Impact of peer speed on overhead in SSBLA

5.7 Experiment 7

This experiment is conducted to study the impact of arrival rates of the peers on our protocol. In this experiment impact of lambda is compared with 0.1,0.5 and 1 values. other parameters have been assigned under section 5 and Table 1.

It was said the departure and arrival of peers from/to the network area are governed by a Poisson distribution. Lambda parameter of Poisson distribution determines peer arrival rates and the dynamics of network. Whatever lambda parameter is less, more peer join or leave per time unit. Thus the connections become more unstable. Then need to renewed super-peer selection will grow. Figures 24, 25, 26, and 27, show this concept.

Fig. 24
figure 24

Impact of arrival rates on capacity utilization in SSBLA

Fig. 25
figure 25

Impact of arrival rates on unattached-ordinary-peer in SSBLA

Fig. 26
figure 26

Impact of arrival rates on super-peer in SSBLA

Fig. 27
figure 27

Impact of arrival rates on overhead in SSBLA

5.8 Experiment 8

This experiment is conducted to study the impact of reward and penalty parameters of the learning automata on our protocol.
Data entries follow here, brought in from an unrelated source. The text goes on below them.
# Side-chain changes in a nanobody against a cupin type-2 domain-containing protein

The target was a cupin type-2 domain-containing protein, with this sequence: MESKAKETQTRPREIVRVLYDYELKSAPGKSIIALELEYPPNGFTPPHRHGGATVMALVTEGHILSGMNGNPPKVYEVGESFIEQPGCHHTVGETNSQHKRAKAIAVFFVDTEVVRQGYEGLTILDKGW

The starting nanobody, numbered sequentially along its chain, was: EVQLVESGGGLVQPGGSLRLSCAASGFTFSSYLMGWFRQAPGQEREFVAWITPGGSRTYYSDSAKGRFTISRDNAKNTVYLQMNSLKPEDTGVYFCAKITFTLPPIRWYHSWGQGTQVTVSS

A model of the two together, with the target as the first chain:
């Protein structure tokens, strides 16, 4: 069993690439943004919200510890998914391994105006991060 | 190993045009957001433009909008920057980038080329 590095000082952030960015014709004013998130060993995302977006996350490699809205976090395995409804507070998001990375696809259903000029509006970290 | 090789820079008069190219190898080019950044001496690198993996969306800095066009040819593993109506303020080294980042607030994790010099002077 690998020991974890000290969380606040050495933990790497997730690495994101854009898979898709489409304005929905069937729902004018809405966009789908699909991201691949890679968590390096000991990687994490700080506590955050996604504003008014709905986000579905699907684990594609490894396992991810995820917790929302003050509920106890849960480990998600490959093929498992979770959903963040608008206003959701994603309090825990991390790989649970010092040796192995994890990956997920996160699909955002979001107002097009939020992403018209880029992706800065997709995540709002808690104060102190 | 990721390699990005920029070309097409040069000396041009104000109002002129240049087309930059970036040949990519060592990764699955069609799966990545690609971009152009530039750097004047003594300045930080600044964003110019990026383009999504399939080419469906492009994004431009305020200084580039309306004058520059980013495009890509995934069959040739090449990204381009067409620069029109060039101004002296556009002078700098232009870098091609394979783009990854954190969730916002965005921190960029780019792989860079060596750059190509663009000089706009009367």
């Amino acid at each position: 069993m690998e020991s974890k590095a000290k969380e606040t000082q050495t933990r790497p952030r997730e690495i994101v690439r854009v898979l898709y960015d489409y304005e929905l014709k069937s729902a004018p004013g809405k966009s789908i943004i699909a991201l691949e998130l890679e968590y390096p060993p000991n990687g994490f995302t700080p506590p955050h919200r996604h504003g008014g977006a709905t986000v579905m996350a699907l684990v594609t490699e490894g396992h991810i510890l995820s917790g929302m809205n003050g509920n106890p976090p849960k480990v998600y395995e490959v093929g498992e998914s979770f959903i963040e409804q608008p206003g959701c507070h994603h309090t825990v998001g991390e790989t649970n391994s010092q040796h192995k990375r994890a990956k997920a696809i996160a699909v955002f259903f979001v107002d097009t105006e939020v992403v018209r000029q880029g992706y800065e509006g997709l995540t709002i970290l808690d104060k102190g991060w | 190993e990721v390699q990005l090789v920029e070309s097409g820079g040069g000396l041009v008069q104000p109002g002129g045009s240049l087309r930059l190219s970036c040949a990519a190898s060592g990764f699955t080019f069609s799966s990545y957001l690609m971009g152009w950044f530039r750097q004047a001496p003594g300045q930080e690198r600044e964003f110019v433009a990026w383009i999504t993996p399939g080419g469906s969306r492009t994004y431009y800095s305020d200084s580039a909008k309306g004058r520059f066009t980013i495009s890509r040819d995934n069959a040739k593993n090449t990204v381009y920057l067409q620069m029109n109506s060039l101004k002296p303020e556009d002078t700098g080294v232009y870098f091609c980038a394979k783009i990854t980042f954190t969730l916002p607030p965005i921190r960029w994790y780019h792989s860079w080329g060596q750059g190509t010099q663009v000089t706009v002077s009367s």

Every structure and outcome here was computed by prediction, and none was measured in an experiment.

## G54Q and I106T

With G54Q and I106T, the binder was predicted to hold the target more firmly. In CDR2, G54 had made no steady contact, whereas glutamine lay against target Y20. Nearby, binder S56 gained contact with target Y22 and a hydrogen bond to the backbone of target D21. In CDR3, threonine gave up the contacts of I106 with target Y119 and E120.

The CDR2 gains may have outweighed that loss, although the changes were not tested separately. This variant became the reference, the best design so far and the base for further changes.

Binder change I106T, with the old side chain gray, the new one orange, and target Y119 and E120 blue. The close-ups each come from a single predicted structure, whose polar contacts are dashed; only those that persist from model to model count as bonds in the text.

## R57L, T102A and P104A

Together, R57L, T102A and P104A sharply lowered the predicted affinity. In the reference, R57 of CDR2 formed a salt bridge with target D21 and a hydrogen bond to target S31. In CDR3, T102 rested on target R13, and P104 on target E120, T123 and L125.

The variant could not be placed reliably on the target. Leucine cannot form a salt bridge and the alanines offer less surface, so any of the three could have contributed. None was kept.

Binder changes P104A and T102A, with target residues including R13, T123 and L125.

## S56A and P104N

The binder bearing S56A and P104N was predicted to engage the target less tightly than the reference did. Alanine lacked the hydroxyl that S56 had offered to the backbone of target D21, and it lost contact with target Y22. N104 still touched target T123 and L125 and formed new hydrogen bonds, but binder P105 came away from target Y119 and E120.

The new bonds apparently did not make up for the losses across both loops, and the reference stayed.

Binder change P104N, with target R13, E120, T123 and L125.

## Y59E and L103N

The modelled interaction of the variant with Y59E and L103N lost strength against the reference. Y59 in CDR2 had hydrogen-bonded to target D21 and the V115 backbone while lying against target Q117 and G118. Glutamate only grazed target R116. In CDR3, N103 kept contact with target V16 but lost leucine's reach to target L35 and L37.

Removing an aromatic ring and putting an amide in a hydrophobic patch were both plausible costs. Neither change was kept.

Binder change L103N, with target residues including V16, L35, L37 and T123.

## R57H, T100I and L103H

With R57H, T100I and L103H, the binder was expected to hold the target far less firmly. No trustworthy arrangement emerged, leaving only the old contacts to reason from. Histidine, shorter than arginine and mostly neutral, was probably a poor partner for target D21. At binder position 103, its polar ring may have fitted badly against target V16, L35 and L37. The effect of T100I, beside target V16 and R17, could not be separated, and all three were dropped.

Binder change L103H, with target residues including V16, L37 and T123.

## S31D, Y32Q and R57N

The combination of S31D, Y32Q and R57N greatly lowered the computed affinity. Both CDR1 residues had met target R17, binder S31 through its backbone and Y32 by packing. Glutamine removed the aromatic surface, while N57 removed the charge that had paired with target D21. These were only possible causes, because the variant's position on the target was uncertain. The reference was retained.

For this propose, SSBLA is measured under a (reward parameter) = 0.1, 0.2, 0.5, 0.8, and 0.9, b (penalty parameter) = 0.1, 0.2, 0.5, 0.8, and 0.9. Other parameters have been assigned under section 5 and Table 1.

According to Fig. 28, 29, 30, and 31, LRP model results are not satisfactory with different values of 1.0 to 9.0. LRϵP model with a = 0.5 and b = 0.2 show better result on evaluation parameters. a = 0.5 and b = 0.2 value in the charts are shown by in green.

Fig. 28
figure 28

Impact of Learning Automata reward and penalty parameters on overhead in SSBLA

Fig. 29
figure 29

Impact of Learning Automata reward and penalty parameters on capacity utilization in SSBLA

Fig. 30
figure 30

Impact of Learning Automata reward and penalty parameters on unattached-ordinary-peer in SSBLA

Fig. 31
figure 31

Impact of Learning Automata reward and penalty parameters on super-peer in SSBLA

6 Conclusion and future work

This paper presents SSBLA, a super-peer selection based learning automata for mobile peer to peer network. we intended to maximizing capacity utilization by minimum number of super-peer and improve robustness against failures of super-peers while minimizing selection communication overhead.
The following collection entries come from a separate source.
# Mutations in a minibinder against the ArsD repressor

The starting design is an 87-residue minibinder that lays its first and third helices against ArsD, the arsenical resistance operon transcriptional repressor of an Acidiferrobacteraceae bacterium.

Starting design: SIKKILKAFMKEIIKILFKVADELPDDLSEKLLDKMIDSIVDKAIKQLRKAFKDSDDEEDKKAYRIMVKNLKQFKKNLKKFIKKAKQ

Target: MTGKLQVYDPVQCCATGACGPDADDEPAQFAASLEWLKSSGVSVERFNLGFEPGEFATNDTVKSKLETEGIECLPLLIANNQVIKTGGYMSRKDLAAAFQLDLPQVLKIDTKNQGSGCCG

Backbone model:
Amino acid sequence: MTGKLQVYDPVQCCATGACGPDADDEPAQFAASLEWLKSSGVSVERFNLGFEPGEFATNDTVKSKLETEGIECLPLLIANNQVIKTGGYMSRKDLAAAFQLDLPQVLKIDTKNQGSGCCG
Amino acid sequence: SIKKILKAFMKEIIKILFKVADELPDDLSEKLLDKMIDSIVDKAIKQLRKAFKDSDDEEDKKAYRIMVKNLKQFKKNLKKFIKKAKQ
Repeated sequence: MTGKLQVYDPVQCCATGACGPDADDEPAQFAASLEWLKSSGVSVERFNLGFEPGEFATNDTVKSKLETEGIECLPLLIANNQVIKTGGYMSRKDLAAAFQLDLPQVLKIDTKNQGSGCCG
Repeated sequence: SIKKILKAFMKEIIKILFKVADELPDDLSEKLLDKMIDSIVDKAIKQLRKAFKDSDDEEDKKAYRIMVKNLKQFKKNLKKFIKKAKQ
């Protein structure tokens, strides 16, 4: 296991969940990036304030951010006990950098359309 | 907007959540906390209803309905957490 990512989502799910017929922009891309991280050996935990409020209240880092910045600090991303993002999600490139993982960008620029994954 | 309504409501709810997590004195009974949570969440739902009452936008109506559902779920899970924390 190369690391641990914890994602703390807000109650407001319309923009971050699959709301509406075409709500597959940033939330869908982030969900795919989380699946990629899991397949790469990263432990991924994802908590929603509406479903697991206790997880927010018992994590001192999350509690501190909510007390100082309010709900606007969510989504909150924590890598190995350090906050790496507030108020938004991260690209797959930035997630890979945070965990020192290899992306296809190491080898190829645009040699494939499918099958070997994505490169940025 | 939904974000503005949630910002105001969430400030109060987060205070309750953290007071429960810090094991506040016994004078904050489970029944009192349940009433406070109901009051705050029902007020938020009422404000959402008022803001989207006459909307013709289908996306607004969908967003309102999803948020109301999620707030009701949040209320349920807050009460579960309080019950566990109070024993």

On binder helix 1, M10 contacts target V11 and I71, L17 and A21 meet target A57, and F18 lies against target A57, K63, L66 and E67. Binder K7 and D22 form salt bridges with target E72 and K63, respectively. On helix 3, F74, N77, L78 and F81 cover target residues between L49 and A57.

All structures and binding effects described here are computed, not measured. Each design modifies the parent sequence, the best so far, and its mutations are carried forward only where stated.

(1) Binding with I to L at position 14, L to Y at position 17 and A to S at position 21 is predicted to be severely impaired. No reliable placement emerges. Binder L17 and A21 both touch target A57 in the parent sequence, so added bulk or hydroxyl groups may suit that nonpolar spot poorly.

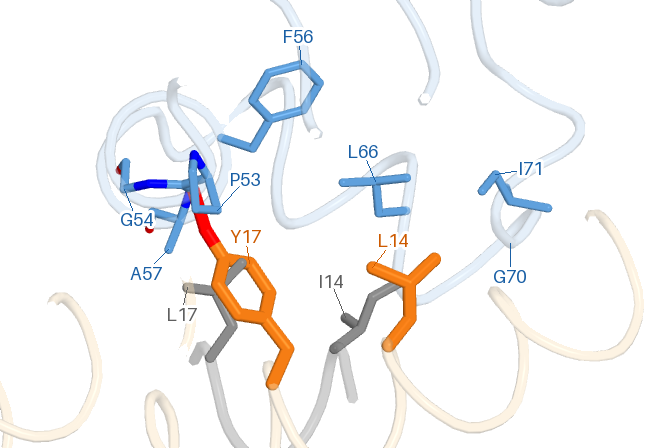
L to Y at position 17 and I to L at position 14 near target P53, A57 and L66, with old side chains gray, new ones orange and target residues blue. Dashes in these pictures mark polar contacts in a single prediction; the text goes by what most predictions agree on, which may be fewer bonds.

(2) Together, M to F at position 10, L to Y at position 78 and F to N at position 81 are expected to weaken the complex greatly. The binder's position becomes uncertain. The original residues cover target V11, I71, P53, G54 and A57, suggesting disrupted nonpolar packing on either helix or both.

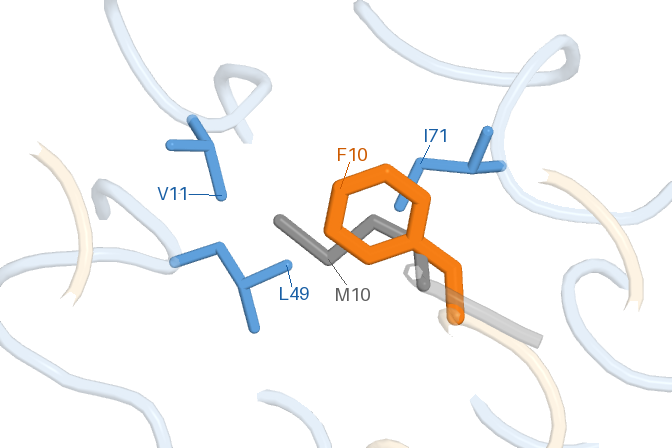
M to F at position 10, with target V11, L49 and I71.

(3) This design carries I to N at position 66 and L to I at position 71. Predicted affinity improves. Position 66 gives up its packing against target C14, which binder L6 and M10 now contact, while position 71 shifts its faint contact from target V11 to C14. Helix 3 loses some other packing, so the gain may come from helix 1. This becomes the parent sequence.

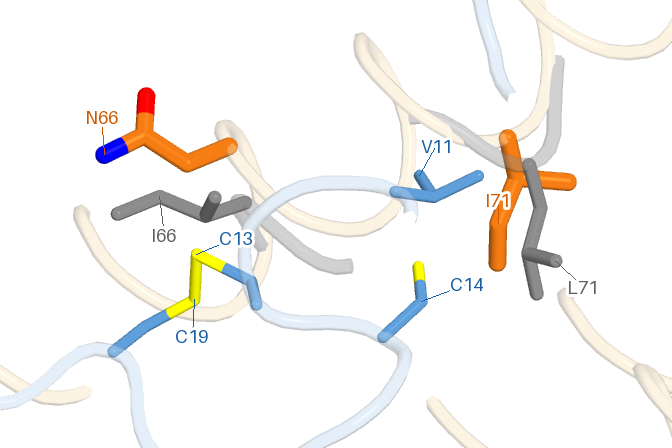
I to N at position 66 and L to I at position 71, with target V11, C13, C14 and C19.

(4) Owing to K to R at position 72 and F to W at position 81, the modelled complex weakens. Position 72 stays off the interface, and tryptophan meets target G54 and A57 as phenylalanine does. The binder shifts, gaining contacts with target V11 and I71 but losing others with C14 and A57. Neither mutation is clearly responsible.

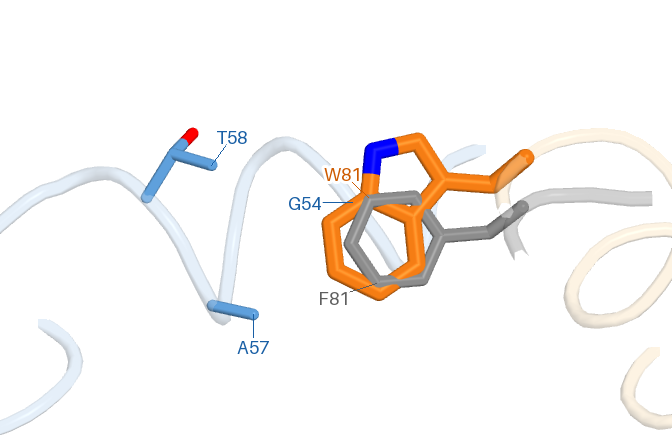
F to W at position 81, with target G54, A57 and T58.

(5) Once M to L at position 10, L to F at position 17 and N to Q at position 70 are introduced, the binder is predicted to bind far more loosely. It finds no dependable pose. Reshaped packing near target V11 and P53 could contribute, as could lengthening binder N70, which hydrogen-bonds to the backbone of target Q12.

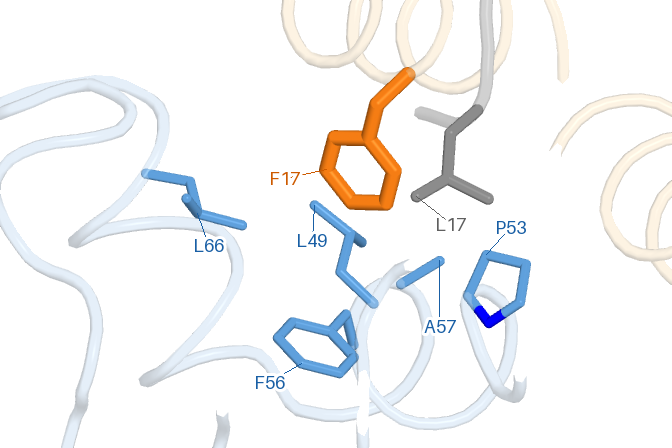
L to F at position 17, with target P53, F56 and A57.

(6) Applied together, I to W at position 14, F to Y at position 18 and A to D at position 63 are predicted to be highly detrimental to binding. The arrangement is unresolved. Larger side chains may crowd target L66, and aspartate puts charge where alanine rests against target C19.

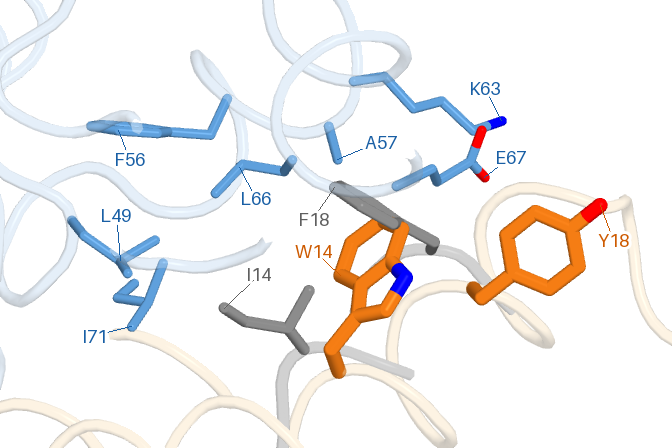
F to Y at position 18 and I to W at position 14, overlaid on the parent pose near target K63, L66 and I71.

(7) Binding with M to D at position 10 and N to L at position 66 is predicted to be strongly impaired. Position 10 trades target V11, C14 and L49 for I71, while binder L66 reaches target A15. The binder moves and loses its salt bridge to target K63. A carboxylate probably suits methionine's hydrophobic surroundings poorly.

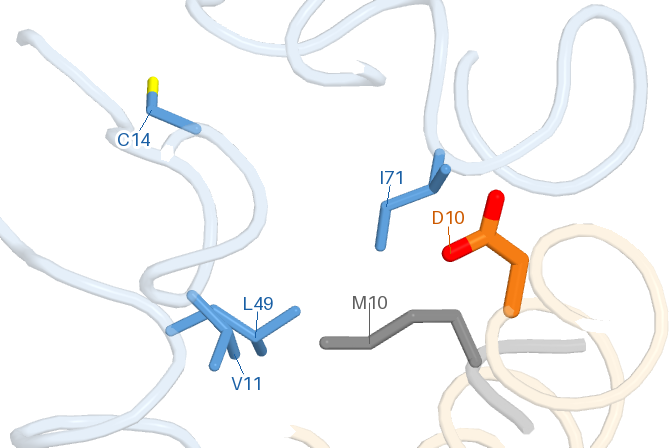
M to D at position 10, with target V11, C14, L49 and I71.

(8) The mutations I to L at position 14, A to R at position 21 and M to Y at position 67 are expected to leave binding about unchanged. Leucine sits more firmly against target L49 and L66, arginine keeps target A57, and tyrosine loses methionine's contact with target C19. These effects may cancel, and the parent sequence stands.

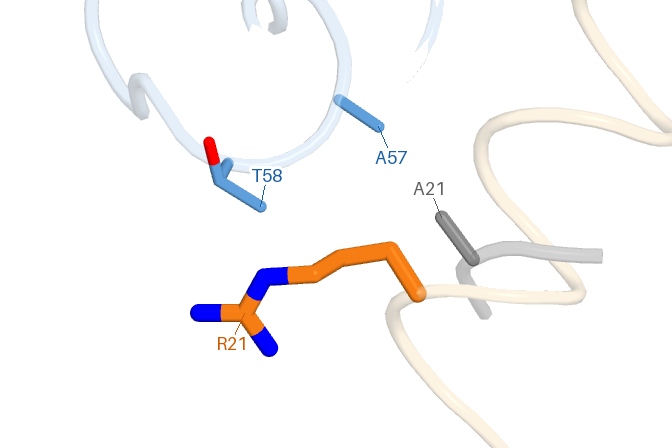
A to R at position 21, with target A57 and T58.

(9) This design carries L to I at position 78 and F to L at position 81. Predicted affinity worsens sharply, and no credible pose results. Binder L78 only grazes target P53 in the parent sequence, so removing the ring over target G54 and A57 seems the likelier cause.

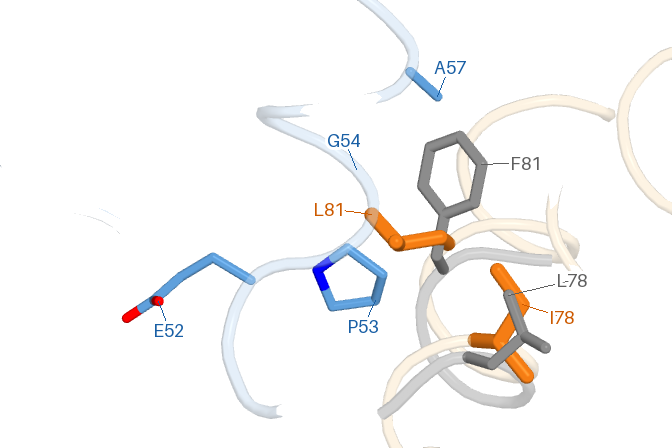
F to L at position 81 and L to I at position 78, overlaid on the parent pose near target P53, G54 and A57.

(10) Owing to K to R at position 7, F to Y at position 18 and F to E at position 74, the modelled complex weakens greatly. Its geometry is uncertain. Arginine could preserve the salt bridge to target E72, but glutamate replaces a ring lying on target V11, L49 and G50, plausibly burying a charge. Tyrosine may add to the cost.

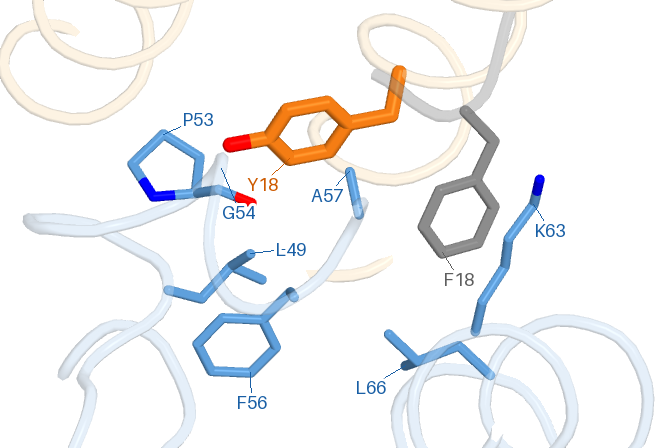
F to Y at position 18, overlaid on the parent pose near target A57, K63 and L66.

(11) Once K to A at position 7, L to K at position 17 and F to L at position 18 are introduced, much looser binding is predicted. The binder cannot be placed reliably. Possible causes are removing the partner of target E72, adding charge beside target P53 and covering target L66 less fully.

According to the simulations, SSBLA can reach capacity utilization more than SSBDC and MIS. The simulations render the mobile P2P network topology, constructed with SSBLA, more stable, less affected by super-peers failure and it is able to recover faster. On the other hand, SSBLA reduces overhead of super-peer selection compared to SSBDC and MIS. SSBLA, in spite of SSBDC, prevents relatively high capacity peers from demotion, as far as possible.

Since the proposed method depends on communication networks, In the future work, we intend to reduce its communication overhead by a mechanism inspired from an algorithm reported in [45].